Member of the Senate
- Incumbent
- Assumed office 13 June 2023

Personal details
- Born: 17 June 1956 (age 69) Bergen op Zoom
- Party: People's Party for Freedom and Democracy
- Alma mater: Maastricht University

= Marian Kaljouw =

Dutch politician (born 1956)

Marian J. Kaljouw (born 17 June 1956) is a Dutch politician of the conservative-liberal People's Party for Freedom and Democracy (VVD).

== Biography ==
Kaljouw was born in 1956 in Bergen op Zoom. She pursued her PhD at Maastricht University from 1993 until 1998.

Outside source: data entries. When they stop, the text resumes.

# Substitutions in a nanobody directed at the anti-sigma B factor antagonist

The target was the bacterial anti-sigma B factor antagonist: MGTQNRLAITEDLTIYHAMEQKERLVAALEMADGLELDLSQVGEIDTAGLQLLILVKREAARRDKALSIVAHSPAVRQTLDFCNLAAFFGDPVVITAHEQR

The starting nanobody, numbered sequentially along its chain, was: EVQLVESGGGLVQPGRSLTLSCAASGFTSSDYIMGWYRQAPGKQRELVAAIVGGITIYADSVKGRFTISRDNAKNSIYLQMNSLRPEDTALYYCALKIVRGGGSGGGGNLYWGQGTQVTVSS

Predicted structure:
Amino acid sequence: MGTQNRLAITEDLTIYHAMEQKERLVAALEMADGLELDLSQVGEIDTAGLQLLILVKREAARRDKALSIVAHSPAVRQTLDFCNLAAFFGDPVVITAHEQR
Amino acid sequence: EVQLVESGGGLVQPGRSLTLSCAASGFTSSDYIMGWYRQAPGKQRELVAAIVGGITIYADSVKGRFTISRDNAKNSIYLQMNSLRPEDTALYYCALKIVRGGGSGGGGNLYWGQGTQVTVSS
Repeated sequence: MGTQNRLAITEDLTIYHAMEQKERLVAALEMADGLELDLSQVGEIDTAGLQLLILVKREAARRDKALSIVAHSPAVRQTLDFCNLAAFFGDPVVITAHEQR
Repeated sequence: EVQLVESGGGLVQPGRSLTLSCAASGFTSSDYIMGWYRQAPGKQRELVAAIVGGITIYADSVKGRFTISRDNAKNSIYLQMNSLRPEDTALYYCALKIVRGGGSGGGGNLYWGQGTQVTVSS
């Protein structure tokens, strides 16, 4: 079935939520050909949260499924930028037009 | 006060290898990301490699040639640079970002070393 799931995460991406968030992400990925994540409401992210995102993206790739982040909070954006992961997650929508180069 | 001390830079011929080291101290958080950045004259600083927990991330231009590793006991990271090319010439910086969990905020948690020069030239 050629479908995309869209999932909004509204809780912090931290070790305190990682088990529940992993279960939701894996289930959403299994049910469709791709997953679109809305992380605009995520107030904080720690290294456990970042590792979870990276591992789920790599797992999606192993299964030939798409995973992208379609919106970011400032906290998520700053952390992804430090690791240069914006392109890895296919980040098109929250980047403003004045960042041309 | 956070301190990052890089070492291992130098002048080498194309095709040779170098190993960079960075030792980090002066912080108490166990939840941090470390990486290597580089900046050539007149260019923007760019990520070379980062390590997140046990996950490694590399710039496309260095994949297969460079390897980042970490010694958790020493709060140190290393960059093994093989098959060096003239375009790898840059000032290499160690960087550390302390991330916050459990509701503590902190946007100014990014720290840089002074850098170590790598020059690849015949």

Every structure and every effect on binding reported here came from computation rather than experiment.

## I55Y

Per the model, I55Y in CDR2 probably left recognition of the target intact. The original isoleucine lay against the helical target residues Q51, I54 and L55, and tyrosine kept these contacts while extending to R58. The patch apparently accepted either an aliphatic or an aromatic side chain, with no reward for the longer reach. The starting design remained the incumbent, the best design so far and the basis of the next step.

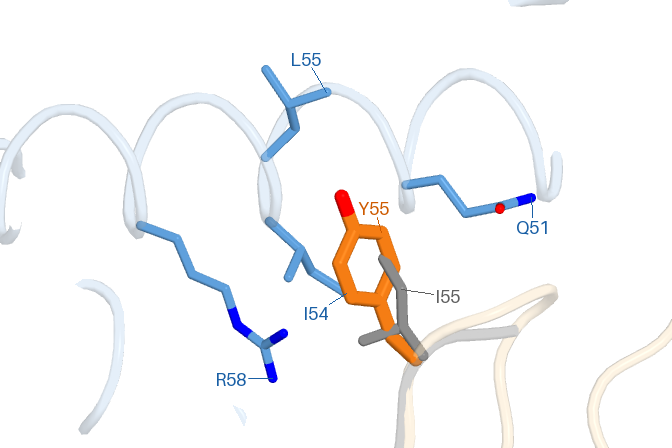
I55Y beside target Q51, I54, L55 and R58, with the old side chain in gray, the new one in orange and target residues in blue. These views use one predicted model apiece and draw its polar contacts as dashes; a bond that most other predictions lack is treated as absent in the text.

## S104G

She became a member of the Senate on 13 June 2023 following a Senate election. She held her maiden speech during a debate about the Dispersal Act on 15 January 2024, and she announced the following day that her parliamentary group would vote in favor of the bill one week later. The Dispersal Act was intended to more fairly distribute asylum seekers across the Netherlands. Kaljouw said it could mitigate issues with the sheltering of refugees, but she called additional measures to reduce the influx necessary. The VVD had not supported the bill in the House of Representatives, and party leader Dilan Yeşilgöz had in a motion unsuccessfully called on the Senate to suspend its consideration of the bill.

== Personal life ==
Kaljouw lived in Buurmalsen as a Senator, and she is married. She became a Knight of the Order of Orange-Nassau in June 2012.